Dom credits his family with helping him along the way. His mother raised Dom and his siblings on her own. “She’s been working her whole life for us,” he said. Dom also has a special relationship with his sister, who helped take care of him. “My sister kind of guided me in life, showing me what’s wrong and what’s right. She actually bought me my first microphone for music.” His family has encouraged him to work toward his goals, but he wanted to share some advice for artists who don't receive the same level of support. “If you feel passionate about something and people are trying to sway you away from it, don’t give up. It might be tough, but stick to whatever you want to do. I’ve learned that clichés are the most beautiful things to know, because they’re true! Like never give up, anything is possible. That’s all true.”

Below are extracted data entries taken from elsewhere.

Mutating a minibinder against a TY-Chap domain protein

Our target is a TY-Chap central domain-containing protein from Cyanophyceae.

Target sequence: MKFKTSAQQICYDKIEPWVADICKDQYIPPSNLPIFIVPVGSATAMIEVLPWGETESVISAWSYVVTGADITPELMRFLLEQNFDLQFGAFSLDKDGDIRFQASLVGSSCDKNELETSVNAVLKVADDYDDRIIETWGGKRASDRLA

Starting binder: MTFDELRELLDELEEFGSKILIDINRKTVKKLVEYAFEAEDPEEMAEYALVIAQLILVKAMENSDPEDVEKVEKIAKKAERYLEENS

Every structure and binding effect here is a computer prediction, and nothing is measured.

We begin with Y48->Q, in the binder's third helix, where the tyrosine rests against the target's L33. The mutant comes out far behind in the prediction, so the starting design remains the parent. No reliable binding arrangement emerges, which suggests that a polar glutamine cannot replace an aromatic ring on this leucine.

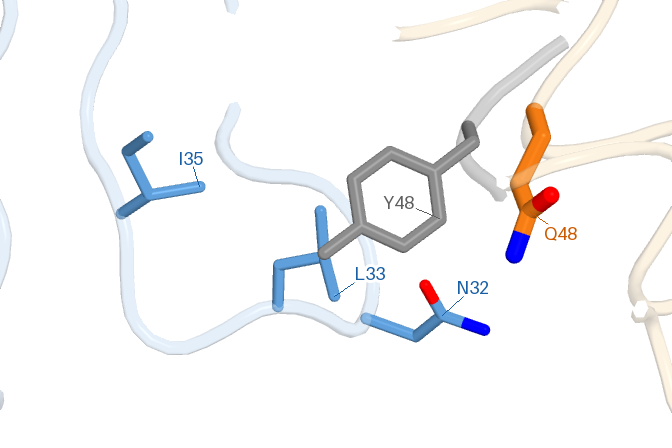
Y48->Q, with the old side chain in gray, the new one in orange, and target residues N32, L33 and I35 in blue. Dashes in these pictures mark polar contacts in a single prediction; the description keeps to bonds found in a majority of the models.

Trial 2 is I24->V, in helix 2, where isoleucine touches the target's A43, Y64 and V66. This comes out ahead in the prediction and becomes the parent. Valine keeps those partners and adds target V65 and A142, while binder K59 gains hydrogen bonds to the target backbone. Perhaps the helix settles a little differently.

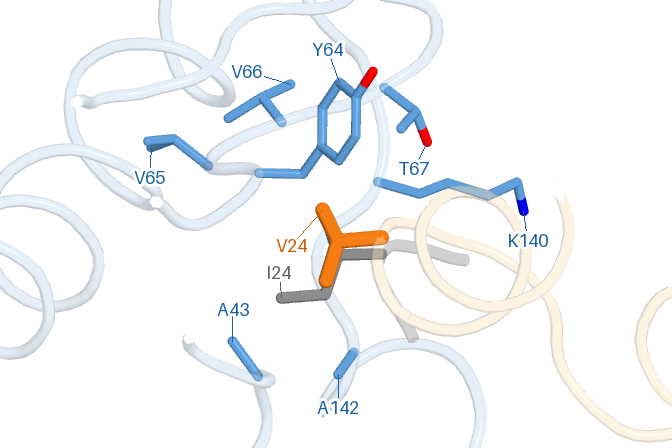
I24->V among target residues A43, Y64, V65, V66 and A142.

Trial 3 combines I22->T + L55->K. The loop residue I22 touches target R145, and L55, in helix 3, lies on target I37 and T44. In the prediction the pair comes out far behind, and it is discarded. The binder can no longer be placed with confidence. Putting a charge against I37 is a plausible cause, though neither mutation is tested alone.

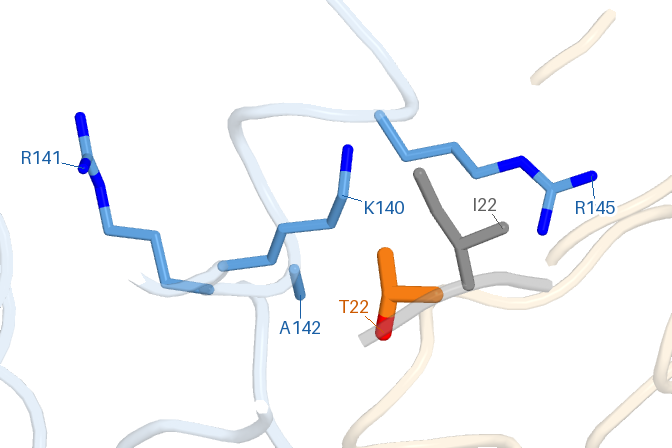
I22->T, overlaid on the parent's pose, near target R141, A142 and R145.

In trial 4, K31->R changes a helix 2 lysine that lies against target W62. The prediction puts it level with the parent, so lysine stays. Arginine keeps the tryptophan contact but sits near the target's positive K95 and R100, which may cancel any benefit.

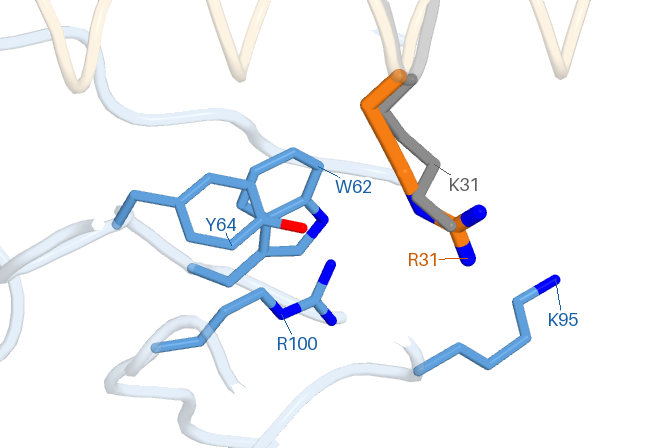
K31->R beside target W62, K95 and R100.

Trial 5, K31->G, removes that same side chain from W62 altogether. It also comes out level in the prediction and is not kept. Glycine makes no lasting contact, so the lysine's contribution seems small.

Part of sticking to it is having patience. “Nowadays in the society that we live in, with the internet and high-speed everything, people are used to instant gratification. But that not the way things are. You’ve got to be patient,” said Dom. He keeps steadily working to reach new milestones in art and music, and when he’s not busy with a project, Dom enjoys time with friends. It’s an opportunity to rest and recharge, as well as become inspired for his next endeavor. “When my friends and I are not creating, we’re probably relaxing. Listening to music, going out to the museum, going out to eat. We’ll probably just go to the city and walk around and meet people and create opportunities. My mind is always focused on creating, or getting inspired in another way. I think a lot about the future. I kind of let that inspire me and not scare me.”

Photos courtesy of Dom Wise

The future looks bright for Dom, whose positivity and eye for beauty have led him to experience the world as an exciting place full of adventure and potential. As an artist with multiple fields of interest, he enjoys it when people discover one aspect of his work, only to find out later that he also has other talents. “Music is like my lifelong aspiration, but photography kind of supplements it in a way, just to be more creative. I love that people are like, oh, you’re a musician! They might know me for music, then they find out that I do photography and they’re like, oh my God, this is beautiful, and vice versa,” he said. “It’s fun to surprise people with those abilities and I would like to learn even more. Knowledge is power.”